Pick each line containing "predictions" out of the records.
####################
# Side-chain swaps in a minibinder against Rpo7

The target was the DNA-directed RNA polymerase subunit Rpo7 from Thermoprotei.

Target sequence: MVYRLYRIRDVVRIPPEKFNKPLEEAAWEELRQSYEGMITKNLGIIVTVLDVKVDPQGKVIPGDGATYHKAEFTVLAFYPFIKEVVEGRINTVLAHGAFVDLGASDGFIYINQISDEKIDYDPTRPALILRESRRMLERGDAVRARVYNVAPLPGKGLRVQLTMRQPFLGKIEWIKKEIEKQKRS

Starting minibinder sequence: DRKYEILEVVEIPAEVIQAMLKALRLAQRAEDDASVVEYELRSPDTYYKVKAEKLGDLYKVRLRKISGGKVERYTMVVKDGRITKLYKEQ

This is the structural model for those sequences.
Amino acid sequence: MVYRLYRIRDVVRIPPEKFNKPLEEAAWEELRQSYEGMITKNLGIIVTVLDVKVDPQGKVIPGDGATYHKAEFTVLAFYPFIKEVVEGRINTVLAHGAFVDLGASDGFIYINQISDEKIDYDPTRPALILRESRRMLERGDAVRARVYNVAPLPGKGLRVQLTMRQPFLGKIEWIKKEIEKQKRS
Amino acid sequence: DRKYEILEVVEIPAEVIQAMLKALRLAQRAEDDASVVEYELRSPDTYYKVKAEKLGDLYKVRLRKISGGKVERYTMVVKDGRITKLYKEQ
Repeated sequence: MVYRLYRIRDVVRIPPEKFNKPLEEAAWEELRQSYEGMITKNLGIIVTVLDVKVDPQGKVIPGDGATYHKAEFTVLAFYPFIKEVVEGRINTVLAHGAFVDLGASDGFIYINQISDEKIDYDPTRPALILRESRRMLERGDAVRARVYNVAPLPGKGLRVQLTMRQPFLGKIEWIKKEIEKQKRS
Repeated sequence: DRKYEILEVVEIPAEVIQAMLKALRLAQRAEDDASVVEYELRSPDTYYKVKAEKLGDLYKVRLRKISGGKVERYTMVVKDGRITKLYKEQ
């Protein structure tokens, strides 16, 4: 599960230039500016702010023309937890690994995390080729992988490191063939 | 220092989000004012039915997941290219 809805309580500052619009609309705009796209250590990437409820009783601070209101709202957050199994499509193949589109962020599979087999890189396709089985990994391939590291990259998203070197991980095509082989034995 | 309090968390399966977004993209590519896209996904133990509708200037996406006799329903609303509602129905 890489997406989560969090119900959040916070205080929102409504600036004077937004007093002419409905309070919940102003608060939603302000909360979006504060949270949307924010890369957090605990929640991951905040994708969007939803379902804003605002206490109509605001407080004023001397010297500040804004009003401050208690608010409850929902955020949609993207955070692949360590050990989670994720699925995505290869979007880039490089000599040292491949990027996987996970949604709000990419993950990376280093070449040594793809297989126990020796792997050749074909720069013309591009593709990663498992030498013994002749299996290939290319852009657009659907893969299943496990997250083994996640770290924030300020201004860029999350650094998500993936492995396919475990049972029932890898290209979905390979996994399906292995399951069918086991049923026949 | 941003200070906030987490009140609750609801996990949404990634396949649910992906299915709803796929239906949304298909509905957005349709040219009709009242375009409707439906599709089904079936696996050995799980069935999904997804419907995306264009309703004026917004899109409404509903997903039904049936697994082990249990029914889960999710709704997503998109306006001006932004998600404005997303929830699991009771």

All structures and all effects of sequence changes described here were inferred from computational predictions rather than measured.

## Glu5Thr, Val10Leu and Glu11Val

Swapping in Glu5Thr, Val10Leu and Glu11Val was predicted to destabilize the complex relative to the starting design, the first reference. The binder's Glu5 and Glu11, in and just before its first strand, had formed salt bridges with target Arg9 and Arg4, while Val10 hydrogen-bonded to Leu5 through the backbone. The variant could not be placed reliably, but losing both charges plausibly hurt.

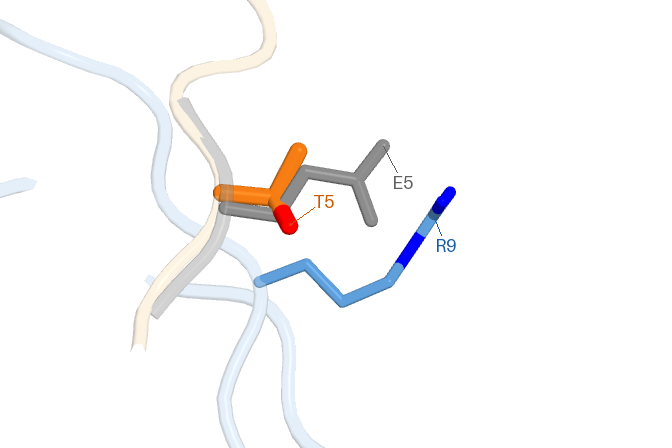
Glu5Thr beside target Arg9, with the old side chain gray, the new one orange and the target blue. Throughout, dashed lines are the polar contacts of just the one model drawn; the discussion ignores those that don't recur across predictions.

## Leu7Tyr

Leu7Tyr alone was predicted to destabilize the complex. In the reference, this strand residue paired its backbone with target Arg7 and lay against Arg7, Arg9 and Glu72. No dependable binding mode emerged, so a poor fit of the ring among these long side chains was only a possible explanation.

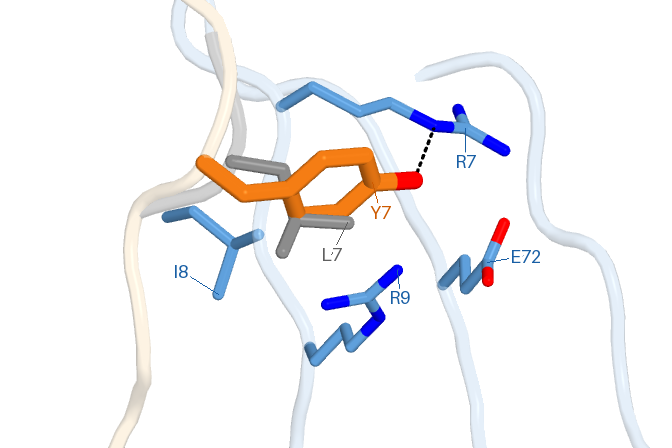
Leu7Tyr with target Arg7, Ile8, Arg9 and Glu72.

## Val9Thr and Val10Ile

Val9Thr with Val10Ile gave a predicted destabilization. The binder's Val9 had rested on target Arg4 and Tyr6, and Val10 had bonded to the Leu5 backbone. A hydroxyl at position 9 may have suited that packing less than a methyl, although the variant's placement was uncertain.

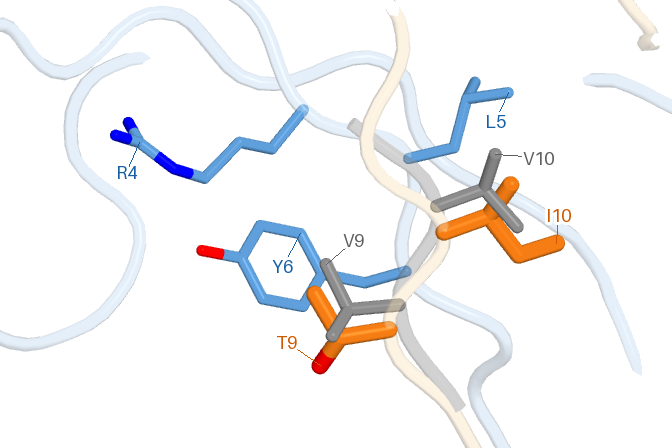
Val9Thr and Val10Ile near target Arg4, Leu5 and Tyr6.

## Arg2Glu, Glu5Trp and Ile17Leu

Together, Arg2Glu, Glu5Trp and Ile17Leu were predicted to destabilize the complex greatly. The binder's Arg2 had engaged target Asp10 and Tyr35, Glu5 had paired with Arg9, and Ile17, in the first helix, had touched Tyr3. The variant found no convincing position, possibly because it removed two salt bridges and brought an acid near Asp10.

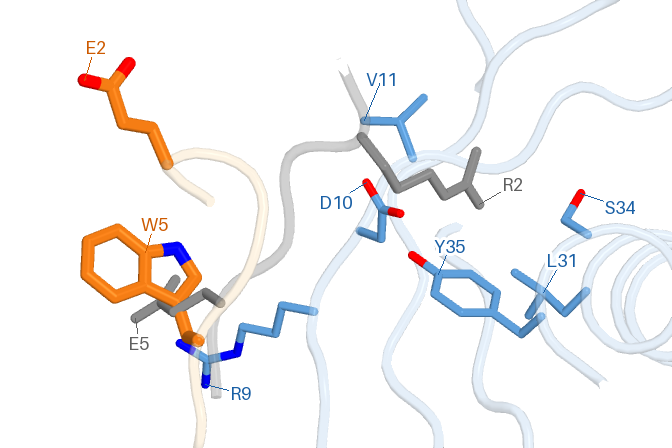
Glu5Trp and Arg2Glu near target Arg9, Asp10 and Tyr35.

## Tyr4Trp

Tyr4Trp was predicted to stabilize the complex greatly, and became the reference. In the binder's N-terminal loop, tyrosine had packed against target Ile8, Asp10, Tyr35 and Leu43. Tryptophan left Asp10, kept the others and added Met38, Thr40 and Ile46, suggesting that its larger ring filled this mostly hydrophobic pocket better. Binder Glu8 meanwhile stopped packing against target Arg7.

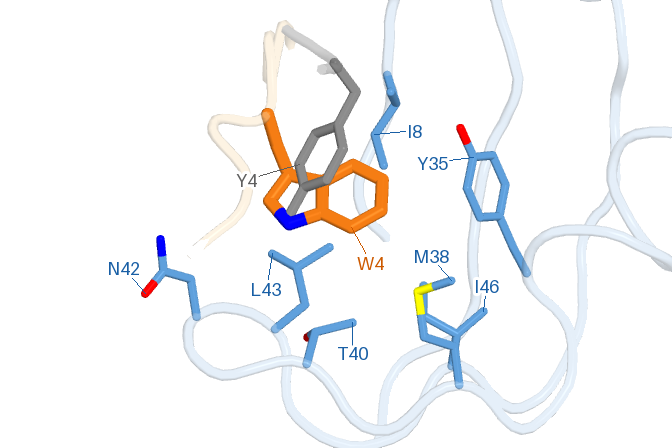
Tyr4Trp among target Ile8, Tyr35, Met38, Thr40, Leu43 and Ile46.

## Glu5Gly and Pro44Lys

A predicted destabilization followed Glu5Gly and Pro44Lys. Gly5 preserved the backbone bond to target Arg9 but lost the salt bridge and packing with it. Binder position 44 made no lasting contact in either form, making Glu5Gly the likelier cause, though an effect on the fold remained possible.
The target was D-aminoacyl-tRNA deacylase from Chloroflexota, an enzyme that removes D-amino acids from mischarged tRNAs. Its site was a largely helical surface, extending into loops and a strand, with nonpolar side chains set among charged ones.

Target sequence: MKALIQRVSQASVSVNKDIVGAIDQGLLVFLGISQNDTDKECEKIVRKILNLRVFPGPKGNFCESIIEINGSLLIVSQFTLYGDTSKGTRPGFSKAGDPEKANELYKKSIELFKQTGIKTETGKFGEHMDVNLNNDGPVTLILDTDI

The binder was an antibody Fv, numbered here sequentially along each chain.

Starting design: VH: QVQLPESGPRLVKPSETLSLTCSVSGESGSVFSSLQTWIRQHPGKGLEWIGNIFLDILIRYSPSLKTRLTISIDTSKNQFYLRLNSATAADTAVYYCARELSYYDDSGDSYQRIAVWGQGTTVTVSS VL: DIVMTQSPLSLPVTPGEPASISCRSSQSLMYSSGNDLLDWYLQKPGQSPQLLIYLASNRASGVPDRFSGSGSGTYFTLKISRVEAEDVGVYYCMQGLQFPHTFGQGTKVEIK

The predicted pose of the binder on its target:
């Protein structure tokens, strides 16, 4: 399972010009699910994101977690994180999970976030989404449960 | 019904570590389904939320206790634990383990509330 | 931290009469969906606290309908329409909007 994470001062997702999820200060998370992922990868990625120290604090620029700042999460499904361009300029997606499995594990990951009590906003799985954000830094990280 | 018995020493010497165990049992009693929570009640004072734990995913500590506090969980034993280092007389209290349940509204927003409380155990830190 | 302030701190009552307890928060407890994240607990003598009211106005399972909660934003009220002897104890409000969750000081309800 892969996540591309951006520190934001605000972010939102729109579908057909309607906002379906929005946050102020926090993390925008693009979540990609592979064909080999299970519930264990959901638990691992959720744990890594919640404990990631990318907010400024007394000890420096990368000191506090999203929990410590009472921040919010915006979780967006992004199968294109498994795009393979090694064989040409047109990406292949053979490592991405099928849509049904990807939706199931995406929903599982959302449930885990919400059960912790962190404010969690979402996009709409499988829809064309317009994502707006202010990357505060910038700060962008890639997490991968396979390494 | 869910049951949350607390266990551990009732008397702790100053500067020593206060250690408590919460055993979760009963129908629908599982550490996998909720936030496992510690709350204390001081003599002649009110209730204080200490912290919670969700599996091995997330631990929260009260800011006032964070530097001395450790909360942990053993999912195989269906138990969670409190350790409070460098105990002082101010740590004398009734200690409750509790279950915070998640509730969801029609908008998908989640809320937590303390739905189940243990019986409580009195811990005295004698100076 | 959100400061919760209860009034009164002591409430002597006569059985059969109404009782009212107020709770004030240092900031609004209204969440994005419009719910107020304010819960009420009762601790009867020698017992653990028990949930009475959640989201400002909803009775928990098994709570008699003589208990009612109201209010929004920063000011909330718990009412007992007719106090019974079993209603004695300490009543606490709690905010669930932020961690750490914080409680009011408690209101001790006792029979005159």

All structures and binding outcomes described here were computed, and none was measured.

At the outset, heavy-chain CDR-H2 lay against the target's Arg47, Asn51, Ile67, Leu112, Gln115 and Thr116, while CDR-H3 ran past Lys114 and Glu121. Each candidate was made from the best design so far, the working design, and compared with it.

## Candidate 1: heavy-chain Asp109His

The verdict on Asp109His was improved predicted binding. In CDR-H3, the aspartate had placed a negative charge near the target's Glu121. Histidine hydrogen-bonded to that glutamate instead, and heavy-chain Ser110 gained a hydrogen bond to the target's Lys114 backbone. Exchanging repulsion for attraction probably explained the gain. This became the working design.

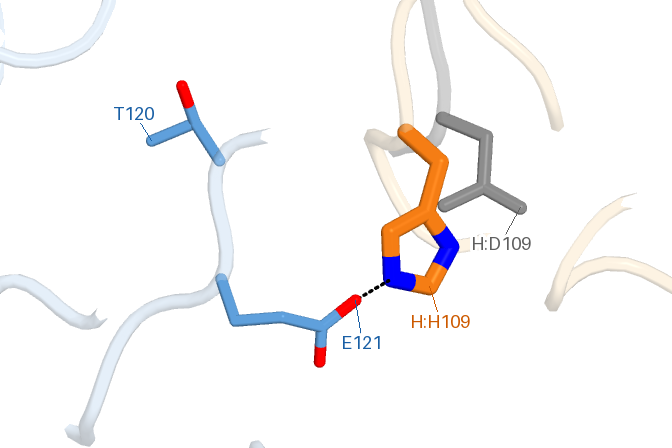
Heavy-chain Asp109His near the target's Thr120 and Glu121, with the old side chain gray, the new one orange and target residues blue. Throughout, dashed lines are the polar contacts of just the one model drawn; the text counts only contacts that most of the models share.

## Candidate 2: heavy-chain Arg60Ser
####################
• _Expected answer_:
All structures and all effects of sequence changes described here were inferred from computational predictions rather than measured.
Glu5Thr beside target Arg9, with the old side chain gray, the new one orange and the target blue. Throughout, dashed lines are the polar contacts of just the one model drawn; the discussion ignores those that don't recur across predictions.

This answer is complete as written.